** Opening RECORDS FOR THIS TASK block **

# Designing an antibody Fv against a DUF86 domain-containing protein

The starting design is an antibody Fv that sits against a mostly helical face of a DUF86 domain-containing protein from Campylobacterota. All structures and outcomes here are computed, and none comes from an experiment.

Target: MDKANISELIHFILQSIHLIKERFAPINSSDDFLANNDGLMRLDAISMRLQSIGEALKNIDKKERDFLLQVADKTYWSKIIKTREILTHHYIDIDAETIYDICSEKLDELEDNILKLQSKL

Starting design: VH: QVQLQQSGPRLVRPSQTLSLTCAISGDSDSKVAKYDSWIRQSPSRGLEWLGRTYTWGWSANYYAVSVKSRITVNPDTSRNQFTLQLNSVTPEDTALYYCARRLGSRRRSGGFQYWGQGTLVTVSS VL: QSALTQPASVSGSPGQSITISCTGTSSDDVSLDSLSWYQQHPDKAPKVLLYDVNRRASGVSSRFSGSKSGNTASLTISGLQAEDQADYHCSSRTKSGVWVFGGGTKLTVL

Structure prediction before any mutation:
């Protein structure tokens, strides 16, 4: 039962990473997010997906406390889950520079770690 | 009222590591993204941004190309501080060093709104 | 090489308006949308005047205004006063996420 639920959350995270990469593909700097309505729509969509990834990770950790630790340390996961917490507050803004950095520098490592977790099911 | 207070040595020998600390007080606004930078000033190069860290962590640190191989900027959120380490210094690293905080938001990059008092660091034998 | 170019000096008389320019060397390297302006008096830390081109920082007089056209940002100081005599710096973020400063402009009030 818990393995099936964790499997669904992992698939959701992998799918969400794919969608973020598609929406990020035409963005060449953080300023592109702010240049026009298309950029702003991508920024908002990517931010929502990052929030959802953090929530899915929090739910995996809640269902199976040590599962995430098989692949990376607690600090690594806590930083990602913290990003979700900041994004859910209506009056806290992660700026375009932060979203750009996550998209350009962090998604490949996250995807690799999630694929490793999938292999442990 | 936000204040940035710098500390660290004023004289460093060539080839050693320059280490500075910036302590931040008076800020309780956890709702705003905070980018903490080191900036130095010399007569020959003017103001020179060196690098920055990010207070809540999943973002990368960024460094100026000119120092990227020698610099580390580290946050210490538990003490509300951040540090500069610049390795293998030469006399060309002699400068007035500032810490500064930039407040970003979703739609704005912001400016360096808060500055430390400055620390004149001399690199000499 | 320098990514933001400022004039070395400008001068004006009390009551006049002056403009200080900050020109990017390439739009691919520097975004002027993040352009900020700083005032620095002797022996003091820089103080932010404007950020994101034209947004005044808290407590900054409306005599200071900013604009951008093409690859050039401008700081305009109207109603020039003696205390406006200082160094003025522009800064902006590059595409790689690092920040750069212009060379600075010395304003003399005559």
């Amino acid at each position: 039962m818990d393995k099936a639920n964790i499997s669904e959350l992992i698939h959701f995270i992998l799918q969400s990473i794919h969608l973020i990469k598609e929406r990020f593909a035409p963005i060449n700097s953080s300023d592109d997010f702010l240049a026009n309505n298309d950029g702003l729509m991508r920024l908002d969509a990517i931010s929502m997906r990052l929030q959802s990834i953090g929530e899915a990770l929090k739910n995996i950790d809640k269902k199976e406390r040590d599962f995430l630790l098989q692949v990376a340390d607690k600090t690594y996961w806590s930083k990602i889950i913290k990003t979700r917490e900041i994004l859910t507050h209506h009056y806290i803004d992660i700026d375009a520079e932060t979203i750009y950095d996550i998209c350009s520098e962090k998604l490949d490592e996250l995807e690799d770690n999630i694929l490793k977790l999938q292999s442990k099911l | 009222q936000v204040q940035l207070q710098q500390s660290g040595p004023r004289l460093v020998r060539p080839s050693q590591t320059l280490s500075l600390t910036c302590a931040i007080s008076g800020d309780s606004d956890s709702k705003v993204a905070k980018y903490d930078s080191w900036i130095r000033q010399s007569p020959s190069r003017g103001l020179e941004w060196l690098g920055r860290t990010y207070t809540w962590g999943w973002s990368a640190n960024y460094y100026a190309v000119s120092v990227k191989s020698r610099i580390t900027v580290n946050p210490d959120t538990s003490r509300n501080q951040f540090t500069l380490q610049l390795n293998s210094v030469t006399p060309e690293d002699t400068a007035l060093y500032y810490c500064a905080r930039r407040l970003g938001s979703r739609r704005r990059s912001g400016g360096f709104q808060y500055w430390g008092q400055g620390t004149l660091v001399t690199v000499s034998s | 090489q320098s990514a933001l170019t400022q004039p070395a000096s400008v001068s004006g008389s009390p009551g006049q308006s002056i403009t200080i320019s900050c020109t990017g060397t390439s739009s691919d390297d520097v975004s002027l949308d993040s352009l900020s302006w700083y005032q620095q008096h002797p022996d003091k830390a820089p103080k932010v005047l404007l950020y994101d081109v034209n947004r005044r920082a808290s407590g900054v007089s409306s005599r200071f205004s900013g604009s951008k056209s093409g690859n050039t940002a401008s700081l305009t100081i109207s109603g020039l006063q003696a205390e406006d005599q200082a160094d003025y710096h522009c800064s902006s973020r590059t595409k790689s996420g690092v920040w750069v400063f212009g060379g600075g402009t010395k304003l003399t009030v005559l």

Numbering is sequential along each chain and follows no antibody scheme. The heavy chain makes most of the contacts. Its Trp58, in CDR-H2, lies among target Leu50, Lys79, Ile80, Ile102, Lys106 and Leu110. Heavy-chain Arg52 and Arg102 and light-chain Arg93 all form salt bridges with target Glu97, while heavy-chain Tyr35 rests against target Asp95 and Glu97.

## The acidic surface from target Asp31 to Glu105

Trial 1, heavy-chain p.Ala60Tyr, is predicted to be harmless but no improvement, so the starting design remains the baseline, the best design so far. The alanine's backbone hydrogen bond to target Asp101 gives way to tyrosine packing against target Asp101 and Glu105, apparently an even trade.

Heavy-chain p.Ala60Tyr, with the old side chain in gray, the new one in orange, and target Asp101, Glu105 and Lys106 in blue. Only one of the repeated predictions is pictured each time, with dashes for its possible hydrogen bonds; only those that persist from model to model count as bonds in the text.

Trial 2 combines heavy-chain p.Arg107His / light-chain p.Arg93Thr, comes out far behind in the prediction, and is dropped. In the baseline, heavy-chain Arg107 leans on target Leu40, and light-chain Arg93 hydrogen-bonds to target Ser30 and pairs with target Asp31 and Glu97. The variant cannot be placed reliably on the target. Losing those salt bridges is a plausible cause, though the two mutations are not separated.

** Closing RECORDS FOR THIS TASK block **

*PROBLEM DETAILS*. Repeat, exactly and in full, the records shown above.

*RESPONSE BOX*.
# Designing an antibody Fv against a DUF86 domain-containing protein

The starting design is an antibody Fv that sits against a mostly helical face of a DUF86 domain-containing protein from Campylobacterota. All structures and outcomes here are computed, and none comes from an experiment.

Target: MDKANISELIHFILQSIHLIKERFAPINSSDDFLANNDGLMRLDAISMRLQSIGEALKNIDKKERDFLLQVADKTYWSKIIKTREILTHHYIDIDAETIYDICSEKLDELEDNILKLQSKL

Starting design: VH: QVQLQQSGPRLVRPSQTLSLTCAISGDSDSKVAKYDSWIRQSPSRGLEWLGRTYTWGWSANYYAVSVKSRITVNPDTSRNQFTLQLNSVTPEDTALYYCARRLGSRRRSGGFQYWGQGTLVTVSS VL: QSALTQPASVSGSPGQSITISCTGTSSDDVSLDSLSWYQQHPDKAPKVLLYDVNRRASGVSSRFSGSKSGNTASLTISGLQAEDQADYHCSSRTKSGVWVFGGGTKLTVL

Structure prediction before any mutation:
């Protein structure tokens, strides 16, 4: 039962990473997010997906406390889950520079770690 | 009222590591993204941004190309501080060093709104 | 090489308006949308005047205004006063996420 639920959350995270990469593909700097309505729509969509990834990770950790630790340390996961917490507050803004950095520098490592977790099911 | 207070040595020998600390007080606004930078000033190069860290962590640190191989900027959120380490210094690293905080938001990059008092660091034998 | 170019000096008389320019060397390297302006008096830390081109920082007089056209940002100081005599710096973020400063402009009030 818990393995099936964790499997669904992992698939959701992998799918969400794919969608973020598609929406990020035409963005060449953080300023592109702010240049026009298309950029702003991508920024908002990517931010929502990052929030959802953090929530899915929090739910995996809640269902199976040590599962995430098989692949990376607690600090690594806590930083990602913290990003979700900041994004859910209506009056806290992660700026375009932060979203750009996550998209350009962090998604490949996250995807690799999630694929490793999938292999442990 | 936000204040940035710098500390660290004023004289460093060539080839050693320059280490500075910036302590931040008076800020309780956890709702705003905070980018903490080191900036130095010399007569020959003017103001020179060196690098920055990010207070809540999943973002990368960024460094100026000119120092990227020698610099580390580290946050210490538990003490509300951040540090500069610049390795293998030469006399060309002699400068007035500032810490500064930039407040970003979703739609704005912001400016360096808060500055430390400055620390004149001399690199000499 | 320098990514933001400022004039070395400008001068004006009390009551006049002056403009200080900050020109990017390439739009691919520097975004002027993040352009900020700083005032620095002797022996003091820089103080932010404007950020994101034209947004005044808290407590900054409306005599200071900013604009951008093409690859050039401008700081305009109207109603020039003696205390406006200082160094003025522009800064902006590059595409790689690092920040750069212009060379600075010395304003003399005559």
């Amino acid at each position: 039962m818990d393995k099936a639920n964790i499997s669904e959350l992992i698939h959701f995270i992998l799918q969400s990473i794919h969608l973020i990469k598609e929406r990020f593909a035409p963005i060449n700097s953080s300023d592109d997010f702010l240049a026009n309505n298309d950029g702003l729509m991508r920024l908002d969509a990517i931010s929502m997906r990052l929030q959802s990834i953090g929530e899915a990770l929090k739910n995996i950790d809640k269902k199976e406390r040590d599962f995430l630790l098989q692949v990376a340390d607690k600090t690594y996961w806590s930083k990602i889950i913290k990003t979700r917490e900041i994004l859910t507050h209506h009056y806290i803004d992660i700026d375009a520079e932060t979203i750009y950095d996550i998209c350009s520098e962090k998604l490949d490592e996250l995807e690799d770690n999630i694929l490793k977790l999938q292999s442990k099911l | 009222q936000v204040q940035l207070q710098q500390s660290g040595p004023r004289l460093v020998r060539p080839s050693q590591t320059l280490s500075l600390t910036c302590a931040i007080s008076g800020d309780s606004d956890s709702k705003v993204a905070k980018y903490d930078s080191w900036i130095r000033q010399s007569p020959s190069r003017g103001l020179e941004w060196l690098g920055r860290t990010y207070t809540w962590g999943w973002s990368a640190n960024y460094y100026a190309v000119s120092v990227k191989s020698r610099i580390t900027v580290n946050p210490d959120t538990s003490r509300n501080q951040f540090t500069l380490q610049l390795n293998s210094v030469t006399p060309e690293d002699t400068a007035l060093y500032y810490c500064a905080r930039r407040l970003g938001s979703r739609r704005r990059s912001g400016g360096f709104q808060y500055w430390g008092q400055g620390t004149l660091v001399t690199v000499s034998s | 090489q320098s990514a933001l170019t400022q004039p070395a000096s400008v001068s004006g008389s009390p009551g006049q308006s002056i403009t200080i320019s900050c020109t990017g060397t390439s739009s691919d390297d520097v975004s002027l949308d993040s352009l900020s302006w700083y005032q620095q008096h002797p022996d003091k830390a820089p103080k932010v005047l404007l950020y994101d081109v034209n947004r005044r920082a808290s407590g900054v007089s409306s005599r200071f205004s900013g604009s951008k056209s093409g690859n050039t940002a401008s700081l305009t100081i109207s109603g020039l006063q003696a205390e406006d005599q200082a160094d003025y710096h522009c800064s902006s973020r590059t595409k790689s996420g690092v920040w750069v400063f212009g060379g600075g402009t010395k304003l003399t009030v005559l």

Numbering is sequential along each chain and follows no antibody scheme. The heavy chain makes most of the contacts. Its Trp58, in CDR-H2, lies among target Leu50, Lys79, Ile80, Ile102, Lys106 and Leu110. Heavy-chain Arg52 and Arg102 and light-chain Arg93 all form salt bridges with target Glu97, while heavy-chain Tyr35 rests against target Asp95 and Glu97.

## The acidic surface from target Asp31 to Glu105

Trial 1, heavy-chain p.Ala60Tyr, is predicted to be harmless but no improvement, so the starting design remains the baseline, the best design so far. The alanine's backbone hydrogen bond to target Asp101 gives way to tyrosine packing against target Asp101 and Glu105, apparently an even trade.

Heavy-chain p.Ala60Tyr, with the old side chain in gray, the new one in orange, and target Asp101, Glu105 and Lys106 in blue. Only one of the repeated predictions is pictured each time, with dashes for its possible hydrogen bonds; only those that persist from model to model count as bonds in the text.

Trial 2 combines heavy-chain p.Arg107His / light-chain p.Arg93Thr, comes out far behind in the prediction, and is dropped. In the baseline, heavy-chain Arg107 leans on target Leu40, and light-chain Arg93 hydrogen-bonds to target Ser30 and pairs with target Asp31 and Glu97. The variant cannot be placed reliably on the target. Losing those salt bridges is a plausible cause, though the two mutations are not separated.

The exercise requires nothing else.